Or, aujourd'hui, Bertille Mercelot était l'épouse dudit Garret, mais par les méandres de quels hasards tragiques ?

La charmante Jenny Manigault aurait-elle pu prévoir dans sa jeunesse heureuse et gâtée de La Rochelle, que d'être née huguenote la jetterait un jour, avec sa famille, sur les chemins de l'exil et qu'à leur fuite de proscrits, elle ajouterait deux dramatiques privilèges : celui d'avoir mis au monde le premier enfant de Gouldsboro, né dans les premiers jours de leur débarquement et que l'on avait nommé Charles-Henri, et celui d'avoir payé la première leur tribut à la cruelle Amérique : quelques jours après ses relevailles, comme elle se rendait avec les siens au camp Champlain, elle avait été enlevée par un parti d'Indiens qui rôdaient, Iroquois ou Algonquins, on n'avait pu le savoir, et elle avait disparu à jamais.

Dures prémices à offrir aux dieux sauvages de l'Amérique du Nord pour obtenir d'y survivre et d'y recommencer une nouvelle vie.

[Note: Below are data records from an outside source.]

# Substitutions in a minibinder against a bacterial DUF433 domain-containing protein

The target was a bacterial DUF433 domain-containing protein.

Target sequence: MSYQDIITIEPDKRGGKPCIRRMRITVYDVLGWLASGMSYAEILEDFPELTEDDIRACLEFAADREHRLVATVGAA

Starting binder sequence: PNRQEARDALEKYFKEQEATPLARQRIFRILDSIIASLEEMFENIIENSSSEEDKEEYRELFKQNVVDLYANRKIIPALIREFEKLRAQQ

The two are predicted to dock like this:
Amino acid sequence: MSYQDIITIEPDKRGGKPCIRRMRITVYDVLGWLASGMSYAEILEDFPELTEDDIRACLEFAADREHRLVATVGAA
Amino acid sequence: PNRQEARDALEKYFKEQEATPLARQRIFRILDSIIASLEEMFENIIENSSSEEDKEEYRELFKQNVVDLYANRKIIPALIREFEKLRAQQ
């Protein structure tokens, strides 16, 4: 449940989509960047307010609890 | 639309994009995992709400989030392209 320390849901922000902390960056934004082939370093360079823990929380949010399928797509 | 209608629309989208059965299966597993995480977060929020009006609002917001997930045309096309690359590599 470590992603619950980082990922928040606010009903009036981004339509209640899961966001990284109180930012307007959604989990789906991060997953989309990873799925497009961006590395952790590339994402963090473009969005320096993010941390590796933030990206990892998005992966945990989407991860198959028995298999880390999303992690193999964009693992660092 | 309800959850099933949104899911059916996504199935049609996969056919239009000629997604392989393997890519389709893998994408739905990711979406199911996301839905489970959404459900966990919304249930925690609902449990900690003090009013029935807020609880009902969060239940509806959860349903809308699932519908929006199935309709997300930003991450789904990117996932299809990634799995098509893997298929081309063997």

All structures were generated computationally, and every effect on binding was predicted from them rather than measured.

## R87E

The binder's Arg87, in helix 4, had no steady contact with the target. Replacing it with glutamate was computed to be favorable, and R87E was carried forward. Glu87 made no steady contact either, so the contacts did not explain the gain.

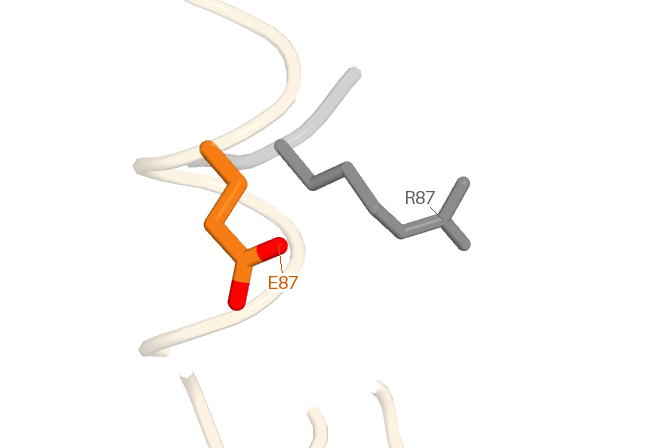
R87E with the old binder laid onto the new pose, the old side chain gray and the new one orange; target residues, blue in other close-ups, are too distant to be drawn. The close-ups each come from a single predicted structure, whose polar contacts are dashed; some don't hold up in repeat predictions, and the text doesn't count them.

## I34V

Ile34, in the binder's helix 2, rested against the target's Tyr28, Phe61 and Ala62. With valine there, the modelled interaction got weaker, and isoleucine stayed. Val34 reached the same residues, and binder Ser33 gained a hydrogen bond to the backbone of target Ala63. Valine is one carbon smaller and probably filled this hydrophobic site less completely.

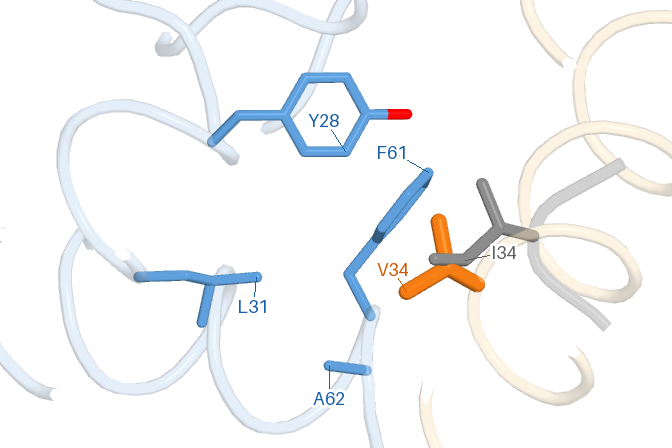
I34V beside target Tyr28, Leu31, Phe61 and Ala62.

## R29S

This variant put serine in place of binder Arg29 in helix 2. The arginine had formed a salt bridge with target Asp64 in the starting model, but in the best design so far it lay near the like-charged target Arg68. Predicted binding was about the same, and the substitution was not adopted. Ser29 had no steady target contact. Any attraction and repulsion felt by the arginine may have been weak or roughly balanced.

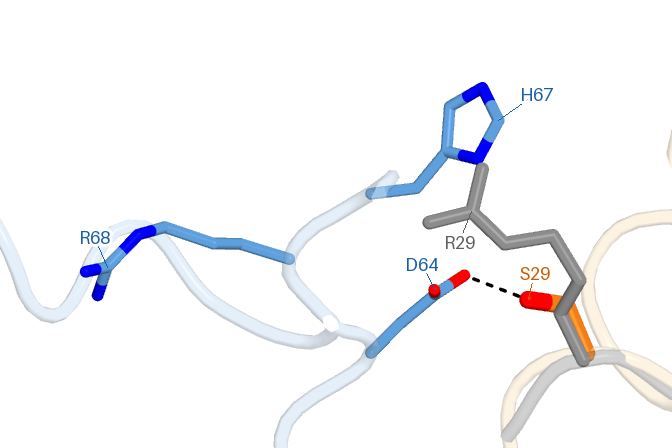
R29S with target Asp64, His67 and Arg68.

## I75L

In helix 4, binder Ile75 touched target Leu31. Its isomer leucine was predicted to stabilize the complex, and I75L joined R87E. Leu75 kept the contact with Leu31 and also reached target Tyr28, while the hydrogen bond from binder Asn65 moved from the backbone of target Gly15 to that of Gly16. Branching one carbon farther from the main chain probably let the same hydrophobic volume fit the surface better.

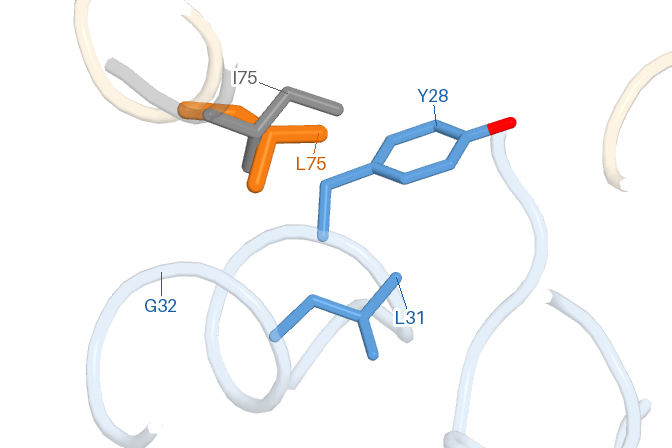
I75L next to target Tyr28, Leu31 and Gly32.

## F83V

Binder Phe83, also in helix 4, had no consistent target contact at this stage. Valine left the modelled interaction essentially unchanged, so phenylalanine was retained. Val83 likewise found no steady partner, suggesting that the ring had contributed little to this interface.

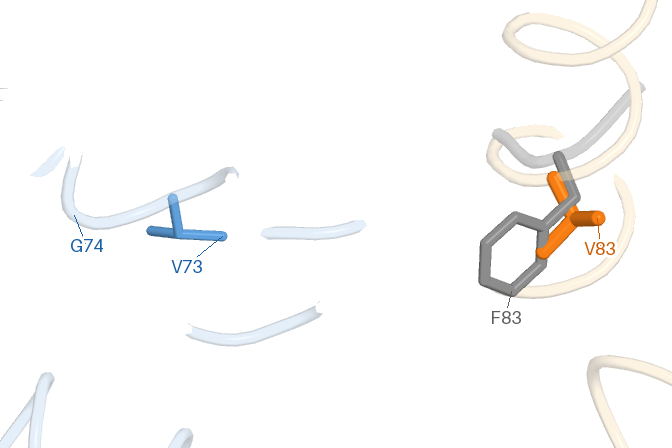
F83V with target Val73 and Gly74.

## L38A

Chez les Manigault, longtemps assombris et révoltés, la plaie commençait à se cicatriser. Leurs autres filles étaient belles et bonnes. Jérémie grandissait, on en ferait un entreprenant armateur du Nouveau Monde et pour commencer, il irait étudier lui aussi à Harvard en Nouvelle-Angleterre. Les affaires prenaient tournure. Chez eux, on ne parlait jamais de l'aînée, Jenny, morte sans tombe où la pleurer. Bertille, en séduisant et en épousant dès le premier hiver le jeune veuf désemparé, avait montré en l'occurrence plus de hâte que de jugeote. Cela ne l'avait en rien rapprochée des Manigault, et elle aurait pu réfléchir qu'il y avait différence à devenir la parente des Manigault de La Rochelle lorsqu'ils habitaient leur somptueux hôtel particulier, ou celle des semi-naufragés sous toit de chaume et cabane de rondins ou de planches, tels que furent les immigrants, les premiers temps, tous pionniers d'Amérique, logés à la même enseigne, nés riches ou pauvres. Aussi, le nouveau ménage Garret n'avait jamais bien marché. Bertille n'aimait pas le petit Charles-Henri. Elle s'en débarrassait chez sa voisine Abigaël, les grands-parents Manigault se désintéressant eux aussi de ce petit-fils qui leur rappelait un cruel deuil, et en fait, ne pouvant supporter sa vue. Bertille, pour sa part, se trouvait la plupart du temps chez ses parents et on continuait à l'appeler Bertille Mercelot. Elle revenait parfois chez elle, reprenant l'enfant avec de grandes démonstrations d'attachement afin qu'on pût dire qu'elle était parfaite, touchante, dévouée. Ses réapparitions coïncidaient, remarqua-t-on, avec l'arrivée des navires d'Europe, l'annonce de visiteurs intéressants de la baie Française, parfois avec les retours de Joseph, son époux, qui, pour le compte d'une compagnie mi-anglaise, mi-hollandaise, s'était associé à des bosslopers ou bushrangers, comme on désignait les coureurs de bois anglais qui allaient chez les Indiens acheter et collecter les fourrures.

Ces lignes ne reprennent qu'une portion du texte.